Count the lines below that contain the word "MKRTLILLTSAIMSVSSITLINEKSYPTEVIATTTWKKGMPKRLIGNWRHRPDTLEIRKNSVYVMPDNGAAVSKTKRIISRRIKRNQYQYKVFWREGGSYTGKITIKHTKKGMYAVFEGTSYKKMRN", and report only that number.

Records contained in a dataset:
+---+

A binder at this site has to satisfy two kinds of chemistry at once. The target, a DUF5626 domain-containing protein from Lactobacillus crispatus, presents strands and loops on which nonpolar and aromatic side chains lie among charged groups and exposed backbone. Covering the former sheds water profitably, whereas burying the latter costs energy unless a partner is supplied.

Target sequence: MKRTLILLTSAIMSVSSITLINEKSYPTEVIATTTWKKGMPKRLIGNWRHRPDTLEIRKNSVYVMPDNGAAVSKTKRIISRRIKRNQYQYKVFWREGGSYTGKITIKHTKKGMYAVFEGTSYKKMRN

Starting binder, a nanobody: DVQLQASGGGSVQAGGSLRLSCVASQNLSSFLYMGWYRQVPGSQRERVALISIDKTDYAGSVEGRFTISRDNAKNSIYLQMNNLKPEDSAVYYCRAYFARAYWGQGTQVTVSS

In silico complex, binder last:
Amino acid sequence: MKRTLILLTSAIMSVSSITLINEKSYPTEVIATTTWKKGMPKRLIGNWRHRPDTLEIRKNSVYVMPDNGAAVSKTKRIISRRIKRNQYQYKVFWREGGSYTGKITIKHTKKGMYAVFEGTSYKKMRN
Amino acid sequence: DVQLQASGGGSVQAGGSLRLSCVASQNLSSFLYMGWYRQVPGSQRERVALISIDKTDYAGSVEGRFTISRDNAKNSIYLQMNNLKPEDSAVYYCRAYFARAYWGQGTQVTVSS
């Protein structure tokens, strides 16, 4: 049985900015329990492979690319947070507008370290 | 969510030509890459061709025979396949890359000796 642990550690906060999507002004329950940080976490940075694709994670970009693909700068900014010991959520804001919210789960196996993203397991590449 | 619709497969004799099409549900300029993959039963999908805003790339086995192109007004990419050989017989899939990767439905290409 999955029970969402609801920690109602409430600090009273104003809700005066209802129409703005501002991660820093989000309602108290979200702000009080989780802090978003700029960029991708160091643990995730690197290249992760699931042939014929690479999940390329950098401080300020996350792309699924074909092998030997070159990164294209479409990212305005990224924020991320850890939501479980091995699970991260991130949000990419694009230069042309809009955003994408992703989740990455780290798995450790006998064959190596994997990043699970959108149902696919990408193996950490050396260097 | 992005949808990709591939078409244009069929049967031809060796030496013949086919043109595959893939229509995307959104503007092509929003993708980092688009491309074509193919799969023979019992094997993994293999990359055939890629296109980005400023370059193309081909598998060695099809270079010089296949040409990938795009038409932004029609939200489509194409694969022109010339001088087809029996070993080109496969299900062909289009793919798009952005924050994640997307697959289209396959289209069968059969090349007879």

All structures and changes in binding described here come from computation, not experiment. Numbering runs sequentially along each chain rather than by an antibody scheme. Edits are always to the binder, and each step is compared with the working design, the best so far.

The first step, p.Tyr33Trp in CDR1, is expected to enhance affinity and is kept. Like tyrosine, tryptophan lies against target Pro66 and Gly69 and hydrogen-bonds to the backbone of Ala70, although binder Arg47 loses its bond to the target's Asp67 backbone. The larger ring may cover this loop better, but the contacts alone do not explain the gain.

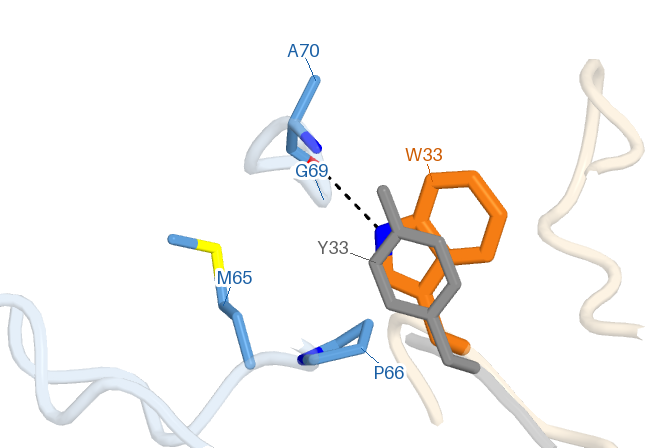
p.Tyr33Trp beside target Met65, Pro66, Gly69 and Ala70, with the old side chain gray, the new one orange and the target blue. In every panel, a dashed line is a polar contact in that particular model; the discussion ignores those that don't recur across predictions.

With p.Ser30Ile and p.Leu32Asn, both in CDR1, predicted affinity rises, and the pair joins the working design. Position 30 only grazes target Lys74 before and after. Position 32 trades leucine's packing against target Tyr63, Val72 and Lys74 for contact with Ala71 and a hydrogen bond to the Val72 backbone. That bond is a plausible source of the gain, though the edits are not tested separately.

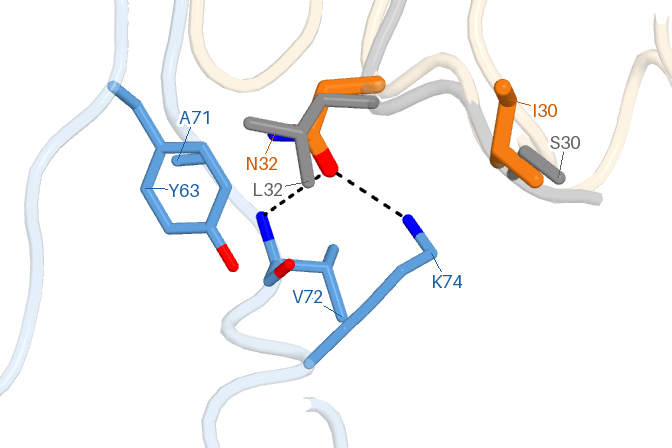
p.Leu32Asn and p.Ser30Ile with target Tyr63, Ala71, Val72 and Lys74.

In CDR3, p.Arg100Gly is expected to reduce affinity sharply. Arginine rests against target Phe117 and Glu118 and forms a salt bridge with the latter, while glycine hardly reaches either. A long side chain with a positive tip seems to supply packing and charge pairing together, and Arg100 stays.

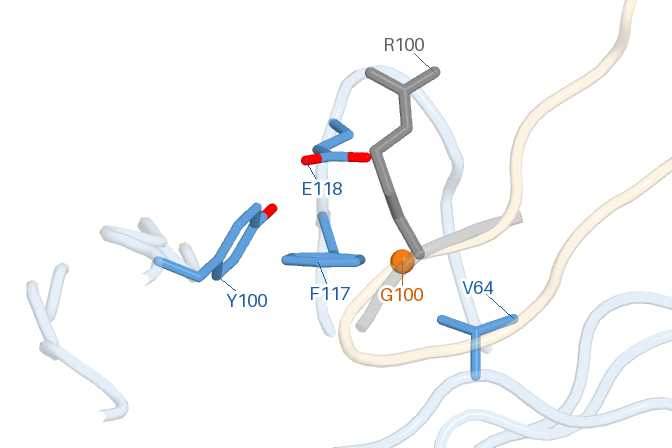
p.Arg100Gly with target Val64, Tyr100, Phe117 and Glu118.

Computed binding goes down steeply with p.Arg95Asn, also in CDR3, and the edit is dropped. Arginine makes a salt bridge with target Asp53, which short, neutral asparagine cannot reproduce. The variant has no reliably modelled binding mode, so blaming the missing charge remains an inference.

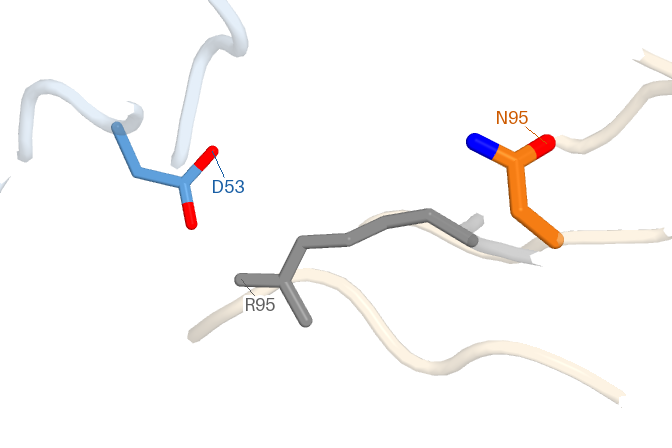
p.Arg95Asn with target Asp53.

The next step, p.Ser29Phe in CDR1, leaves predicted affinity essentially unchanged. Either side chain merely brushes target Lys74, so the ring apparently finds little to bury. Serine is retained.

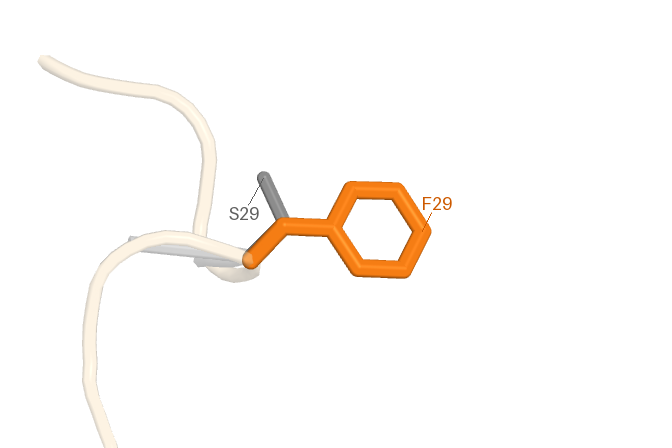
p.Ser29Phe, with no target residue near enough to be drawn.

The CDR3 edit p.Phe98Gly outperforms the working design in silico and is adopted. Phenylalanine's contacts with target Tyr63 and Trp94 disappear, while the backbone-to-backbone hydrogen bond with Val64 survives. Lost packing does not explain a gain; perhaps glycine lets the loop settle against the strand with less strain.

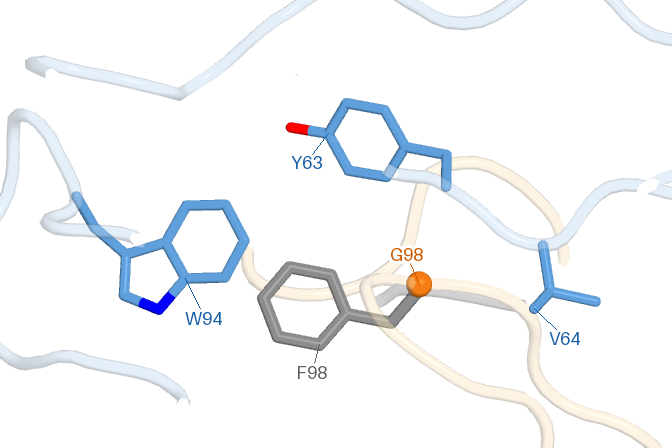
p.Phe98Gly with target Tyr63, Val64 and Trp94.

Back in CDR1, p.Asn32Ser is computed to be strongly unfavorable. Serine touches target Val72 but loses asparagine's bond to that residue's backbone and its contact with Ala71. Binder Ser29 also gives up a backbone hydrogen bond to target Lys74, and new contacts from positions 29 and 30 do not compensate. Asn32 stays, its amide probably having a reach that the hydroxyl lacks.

+---+

PROBLEM SOLUTION
2